**DATA FOR THIS EXERCISE:**
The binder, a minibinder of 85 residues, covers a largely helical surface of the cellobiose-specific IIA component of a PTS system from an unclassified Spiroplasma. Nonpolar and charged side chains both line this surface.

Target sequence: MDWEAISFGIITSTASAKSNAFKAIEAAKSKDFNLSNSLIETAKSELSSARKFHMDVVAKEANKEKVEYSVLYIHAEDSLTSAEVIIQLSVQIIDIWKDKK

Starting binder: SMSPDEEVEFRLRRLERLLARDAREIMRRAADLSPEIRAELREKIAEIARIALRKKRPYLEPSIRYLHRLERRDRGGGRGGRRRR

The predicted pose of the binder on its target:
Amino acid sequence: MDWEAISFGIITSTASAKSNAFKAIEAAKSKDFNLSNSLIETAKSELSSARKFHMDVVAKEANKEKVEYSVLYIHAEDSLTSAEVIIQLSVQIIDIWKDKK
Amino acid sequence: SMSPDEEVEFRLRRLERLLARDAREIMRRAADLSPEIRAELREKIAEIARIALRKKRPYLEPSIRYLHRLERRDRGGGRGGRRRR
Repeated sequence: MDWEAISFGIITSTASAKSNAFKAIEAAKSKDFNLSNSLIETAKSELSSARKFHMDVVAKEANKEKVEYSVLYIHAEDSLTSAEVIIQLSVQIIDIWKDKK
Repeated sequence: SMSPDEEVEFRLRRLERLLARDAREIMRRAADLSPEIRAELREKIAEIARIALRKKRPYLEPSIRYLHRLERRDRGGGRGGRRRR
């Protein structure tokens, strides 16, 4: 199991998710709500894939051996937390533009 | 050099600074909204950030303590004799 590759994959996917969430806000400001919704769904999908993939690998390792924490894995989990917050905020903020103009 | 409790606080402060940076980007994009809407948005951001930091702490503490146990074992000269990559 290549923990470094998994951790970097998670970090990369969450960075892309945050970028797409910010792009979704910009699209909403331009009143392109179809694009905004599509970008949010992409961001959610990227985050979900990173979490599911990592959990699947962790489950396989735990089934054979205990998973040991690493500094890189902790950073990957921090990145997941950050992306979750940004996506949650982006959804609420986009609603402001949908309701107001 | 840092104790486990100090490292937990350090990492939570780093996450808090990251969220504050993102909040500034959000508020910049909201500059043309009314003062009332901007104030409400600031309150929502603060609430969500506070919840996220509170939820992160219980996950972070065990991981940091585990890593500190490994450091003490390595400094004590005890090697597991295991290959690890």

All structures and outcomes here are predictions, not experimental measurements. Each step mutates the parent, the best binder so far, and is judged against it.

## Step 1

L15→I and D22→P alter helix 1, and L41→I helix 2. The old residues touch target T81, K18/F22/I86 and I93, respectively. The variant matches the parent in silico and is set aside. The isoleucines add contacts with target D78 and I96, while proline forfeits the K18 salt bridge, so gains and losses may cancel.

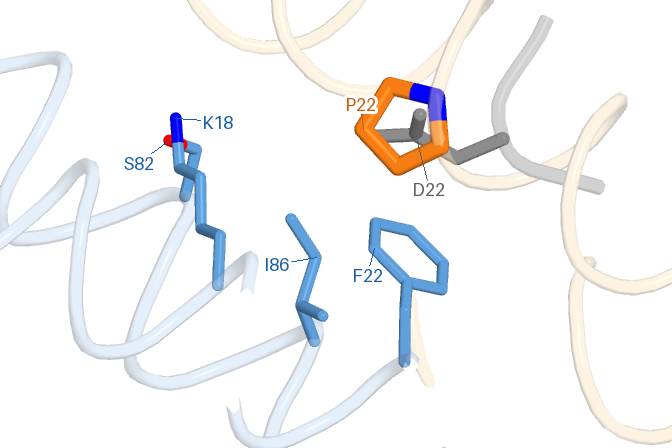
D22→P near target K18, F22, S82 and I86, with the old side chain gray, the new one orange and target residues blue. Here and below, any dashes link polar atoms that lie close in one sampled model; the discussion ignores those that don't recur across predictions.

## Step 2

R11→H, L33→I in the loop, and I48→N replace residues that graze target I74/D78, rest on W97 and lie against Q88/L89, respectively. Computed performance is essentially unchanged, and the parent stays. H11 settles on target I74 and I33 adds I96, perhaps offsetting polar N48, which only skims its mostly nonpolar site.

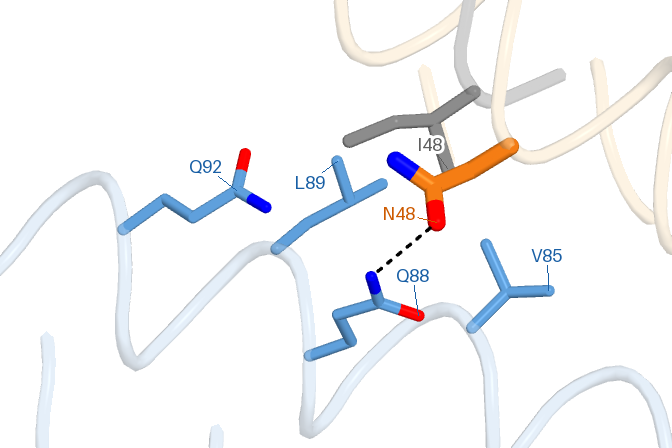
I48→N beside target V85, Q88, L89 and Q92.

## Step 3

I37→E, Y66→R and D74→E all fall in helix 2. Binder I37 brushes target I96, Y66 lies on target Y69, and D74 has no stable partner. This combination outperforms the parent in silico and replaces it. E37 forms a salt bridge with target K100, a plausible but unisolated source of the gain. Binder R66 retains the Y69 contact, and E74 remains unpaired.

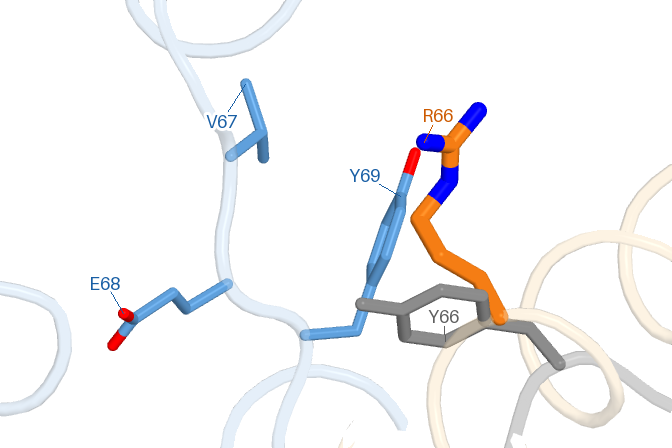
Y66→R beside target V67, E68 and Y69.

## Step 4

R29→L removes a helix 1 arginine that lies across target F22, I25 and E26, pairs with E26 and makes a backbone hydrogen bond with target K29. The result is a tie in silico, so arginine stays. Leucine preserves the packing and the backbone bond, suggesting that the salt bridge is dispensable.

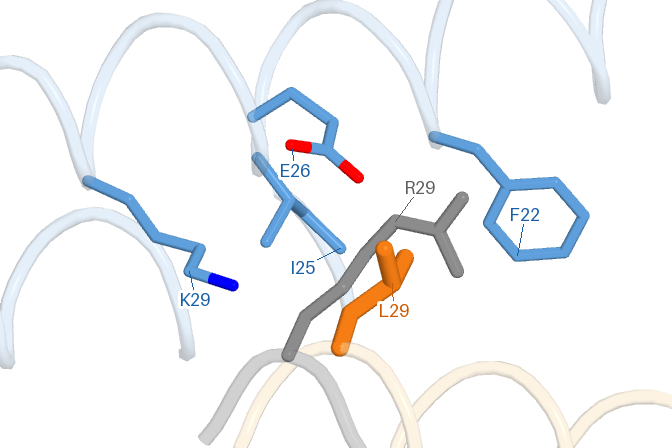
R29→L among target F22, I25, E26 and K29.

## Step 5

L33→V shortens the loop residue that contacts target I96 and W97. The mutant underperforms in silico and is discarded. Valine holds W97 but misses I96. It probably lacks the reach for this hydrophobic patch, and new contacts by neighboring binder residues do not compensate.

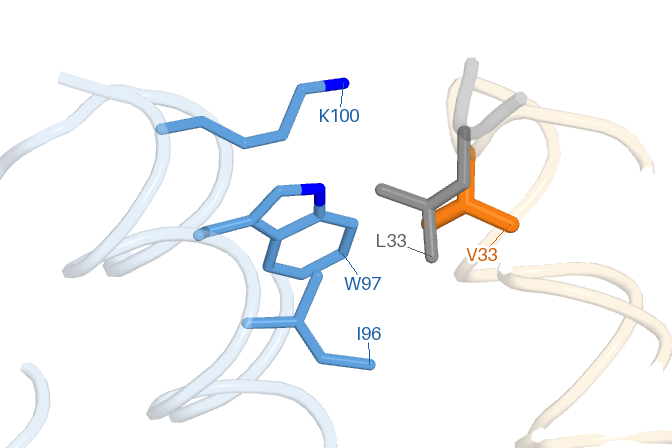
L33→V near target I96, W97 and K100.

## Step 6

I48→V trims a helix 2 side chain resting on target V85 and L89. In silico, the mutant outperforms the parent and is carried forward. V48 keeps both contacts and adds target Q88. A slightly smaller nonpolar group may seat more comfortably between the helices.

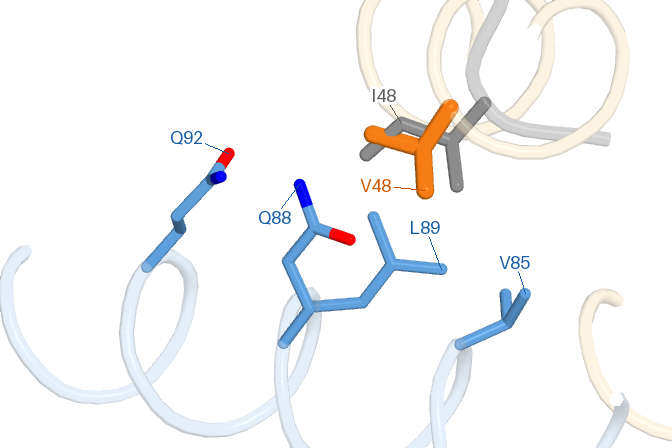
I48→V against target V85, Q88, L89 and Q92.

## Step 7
--
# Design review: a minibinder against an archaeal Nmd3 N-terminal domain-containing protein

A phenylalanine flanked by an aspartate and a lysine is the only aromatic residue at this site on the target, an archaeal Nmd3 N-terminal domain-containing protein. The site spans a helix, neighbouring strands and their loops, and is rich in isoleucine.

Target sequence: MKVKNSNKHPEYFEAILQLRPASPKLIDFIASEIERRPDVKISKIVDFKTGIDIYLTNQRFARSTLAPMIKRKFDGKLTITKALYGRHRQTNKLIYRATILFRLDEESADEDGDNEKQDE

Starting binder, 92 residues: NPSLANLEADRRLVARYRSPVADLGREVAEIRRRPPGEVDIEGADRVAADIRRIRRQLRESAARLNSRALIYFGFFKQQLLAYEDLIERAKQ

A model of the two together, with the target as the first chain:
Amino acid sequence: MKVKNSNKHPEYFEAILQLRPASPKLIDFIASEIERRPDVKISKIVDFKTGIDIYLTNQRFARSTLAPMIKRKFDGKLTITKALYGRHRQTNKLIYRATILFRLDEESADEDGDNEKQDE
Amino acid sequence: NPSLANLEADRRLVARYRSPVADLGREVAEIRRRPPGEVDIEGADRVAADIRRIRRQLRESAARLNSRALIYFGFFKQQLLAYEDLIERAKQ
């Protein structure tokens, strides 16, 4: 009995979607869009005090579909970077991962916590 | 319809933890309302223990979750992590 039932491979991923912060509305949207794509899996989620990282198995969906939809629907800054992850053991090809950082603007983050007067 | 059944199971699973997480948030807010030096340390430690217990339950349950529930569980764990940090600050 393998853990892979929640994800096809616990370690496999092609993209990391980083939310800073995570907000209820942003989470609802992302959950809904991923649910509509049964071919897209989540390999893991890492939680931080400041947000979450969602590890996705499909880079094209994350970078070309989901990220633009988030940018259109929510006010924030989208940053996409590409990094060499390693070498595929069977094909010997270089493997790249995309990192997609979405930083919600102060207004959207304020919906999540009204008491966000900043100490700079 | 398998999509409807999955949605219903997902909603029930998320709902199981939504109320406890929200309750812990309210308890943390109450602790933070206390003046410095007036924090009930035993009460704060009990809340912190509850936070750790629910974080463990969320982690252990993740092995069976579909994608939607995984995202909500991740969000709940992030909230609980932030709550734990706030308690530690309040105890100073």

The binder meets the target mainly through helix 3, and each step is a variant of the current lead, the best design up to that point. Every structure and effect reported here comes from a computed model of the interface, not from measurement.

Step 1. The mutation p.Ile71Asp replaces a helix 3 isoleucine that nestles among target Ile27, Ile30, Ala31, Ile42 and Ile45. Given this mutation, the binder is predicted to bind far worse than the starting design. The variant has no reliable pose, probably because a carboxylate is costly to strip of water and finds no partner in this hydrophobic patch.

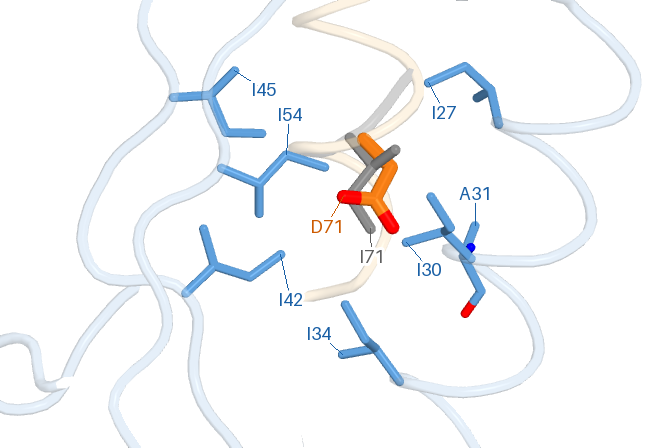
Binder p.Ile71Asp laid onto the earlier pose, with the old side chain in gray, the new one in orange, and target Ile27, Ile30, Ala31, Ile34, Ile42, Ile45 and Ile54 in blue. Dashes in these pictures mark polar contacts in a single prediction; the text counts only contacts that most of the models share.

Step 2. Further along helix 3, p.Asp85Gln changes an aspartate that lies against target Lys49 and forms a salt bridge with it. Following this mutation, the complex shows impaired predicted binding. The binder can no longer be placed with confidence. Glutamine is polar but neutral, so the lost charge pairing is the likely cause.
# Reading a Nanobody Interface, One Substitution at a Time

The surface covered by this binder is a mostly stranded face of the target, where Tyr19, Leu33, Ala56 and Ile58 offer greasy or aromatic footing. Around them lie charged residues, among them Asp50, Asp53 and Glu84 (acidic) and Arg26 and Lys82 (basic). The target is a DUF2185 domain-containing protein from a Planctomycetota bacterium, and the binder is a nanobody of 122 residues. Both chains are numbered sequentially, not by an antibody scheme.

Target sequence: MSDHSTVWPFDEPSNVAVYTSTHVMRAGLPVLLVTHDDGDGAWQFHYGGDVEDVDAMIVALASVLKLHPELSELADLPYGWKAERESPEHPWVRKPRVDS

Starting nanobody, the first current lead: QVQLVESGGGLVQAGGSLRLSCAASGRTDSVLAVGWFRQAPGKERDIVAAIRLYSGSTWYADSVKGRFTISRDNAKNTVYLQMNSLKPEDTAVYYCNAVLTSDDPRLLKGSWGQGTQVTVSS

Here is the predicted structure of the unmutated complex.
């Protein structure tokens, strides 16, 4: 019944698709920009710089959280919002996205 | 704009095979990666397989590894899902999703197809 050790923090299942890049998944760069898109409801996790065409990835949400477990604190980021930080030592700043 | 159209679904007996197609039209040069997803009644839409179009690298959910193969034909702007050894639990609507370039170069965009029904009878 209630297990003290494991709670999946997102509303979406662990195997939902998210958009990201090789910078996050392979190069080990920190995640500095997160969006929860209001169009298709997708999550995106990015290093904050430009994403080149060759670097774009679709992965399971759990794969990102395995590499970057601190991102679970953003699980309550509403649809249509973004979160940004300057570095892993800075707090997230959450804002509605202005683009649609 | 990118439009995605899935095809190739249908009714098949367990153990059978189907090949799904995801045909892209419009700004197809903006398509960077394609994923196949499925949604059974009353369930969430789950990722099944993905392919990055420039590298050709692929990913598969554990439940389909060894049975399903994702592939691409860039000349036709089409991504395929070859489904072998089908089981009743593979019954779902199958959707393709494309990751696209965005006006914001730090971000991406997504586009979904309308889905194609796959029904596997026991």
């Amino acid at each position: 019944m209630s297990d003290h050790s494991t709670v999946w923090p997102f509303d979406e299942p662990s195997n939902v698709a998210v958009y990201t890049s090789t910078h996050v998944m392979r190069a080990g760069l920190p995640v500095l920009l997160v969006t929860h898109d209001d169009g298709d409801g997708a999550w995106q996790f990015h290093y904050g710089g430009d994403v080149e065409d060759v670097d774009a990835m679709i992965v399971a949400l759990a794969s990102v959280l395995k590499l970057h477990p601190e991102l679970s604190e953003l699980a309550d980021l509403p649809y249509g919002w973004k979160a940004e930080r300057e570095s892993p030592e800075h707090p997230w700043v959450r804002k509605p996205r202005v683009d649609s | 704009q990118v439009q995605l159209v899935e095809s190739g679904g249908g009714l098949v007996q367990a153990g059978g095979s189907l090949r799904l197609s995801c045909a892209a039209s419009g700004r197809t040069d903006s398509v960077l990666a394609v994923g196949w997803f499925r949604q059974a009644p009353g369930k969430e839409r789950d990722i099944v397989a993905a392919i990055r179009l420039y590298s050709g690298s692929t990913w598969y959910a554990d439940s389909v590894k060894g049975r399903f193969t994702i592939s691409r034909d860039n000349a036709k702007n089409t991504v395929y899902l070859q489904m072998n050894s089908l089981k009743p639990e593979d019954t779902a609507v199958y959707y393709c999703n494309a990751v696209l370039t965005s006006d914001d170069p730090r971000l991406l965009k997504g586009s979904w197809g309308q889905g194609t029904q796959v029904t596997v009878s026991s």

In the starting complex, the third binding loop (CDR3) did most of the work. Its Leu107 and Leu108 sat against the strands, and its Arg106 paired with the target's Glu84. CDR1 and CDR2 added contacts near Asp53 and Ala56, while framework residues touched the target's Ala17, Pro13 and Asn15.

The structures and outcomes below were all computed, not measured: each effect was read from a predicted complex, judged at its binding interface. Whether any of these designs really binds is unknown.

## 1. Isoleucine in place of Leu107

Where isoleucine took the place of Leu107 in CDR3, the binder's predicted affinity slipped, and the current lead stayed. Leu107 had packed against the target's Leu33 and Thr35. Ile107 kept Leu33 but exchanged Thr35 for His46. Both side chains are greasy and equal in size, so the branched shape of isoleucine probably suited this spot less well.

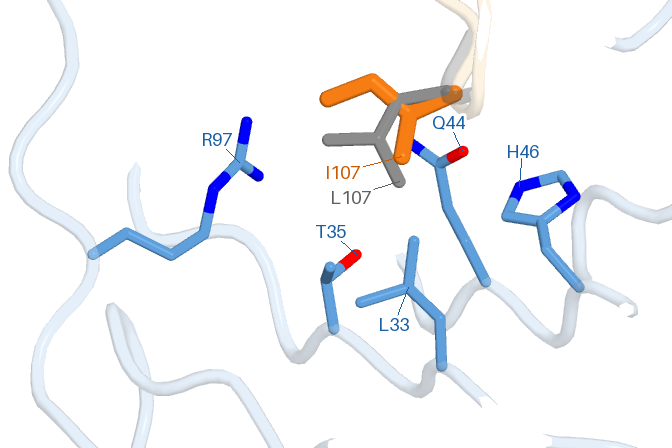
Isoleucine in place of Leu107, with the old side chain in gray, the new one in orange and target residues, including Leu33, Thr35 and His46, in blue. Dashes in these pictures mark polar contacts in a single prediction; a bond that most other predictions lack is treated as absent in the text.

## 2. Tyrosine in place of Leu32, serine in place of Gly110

**WORK TASK:**
Using the listing above, return word for word each line from the one that has "acid at each" through the one that has "## 1. Isoleucine in place of Leu107", and no line outside that range.

**TASK RESPONSE:**
């Amino acid at each position: 019944m209630s297990d003290h050790s494991t709670v999946w923090p997102f509303d979406e299942p662990s195997n939902v698709a998210v958009y990201t890049s090789t910078h996050v998944m392979r190069a080990g760069l920190p995640v500095l920009l997160v969006t929860h898109d209001d169009g298709d409801g997708a999550w995106q996790f990015h290093y904050g710089g430009d994403v080149e065409d060759v670097d774009a990835m679709i992965v399971a949400l759990a794969s990102v959280l395995k590499l970057h477990p601190e991102l679970s604190e953003l699980a309550d980021l509403p649809y249509g919002w973004k979160a940004e930080r300057e570095s892993p030592e800075h707090p997230w700043v959450r804002k509605p996205r202005v683009d649609s | 704009q990118v439009q995605l159209v899935e095809s190739g679904g249908g009714l098949v007996q367990a153990g059978g095979s189907l090949r799904l197609s995801c045909a892209a039209s419009g700004r197809t040069d903006s398509v960077l990666a394609v994923g196949w997803f499925r949604q059974a009644p009353g369930k969430e839409r789950d990722i099944v397989a993905a392919i990055r179009l420039y590298s050709g690298s692929t990913w598969y959910a554990d439940s389909v590894k060894g049975r399903f193969t994702i592939s691409r034909d860039n000349a036709k702007n089409t991504v395929y899902l070859q489904m072998n050894s089908l089981k009743p639990e593979d019954t779902a609507v199958y959707y393709c999703n494309a990751v696209l370039t965005s006006d914001d170069p730090r971000l991406l965009k997504g586009s979904w197809g309308q889905g194609t029904q796959v029904t596997v009878s026991s």

In the starting complex, the third binding loop (CDR3) did most of the work. Its Leu107 and Leu108 sat against the strands, and its Arg106 paired with the target's Glu84. CDR1 and CDR2 added contacts near Asp53 and Ala56, while framework residues touched the target's Ala17, Pro13 and Asn15.

The structures and outcomes below were all computed, not measured: each effect was read from a predicted complex, judged at its binding interface. Whether any of these designs really binds is unknown.

## 1. Isoleucine in place of Leu107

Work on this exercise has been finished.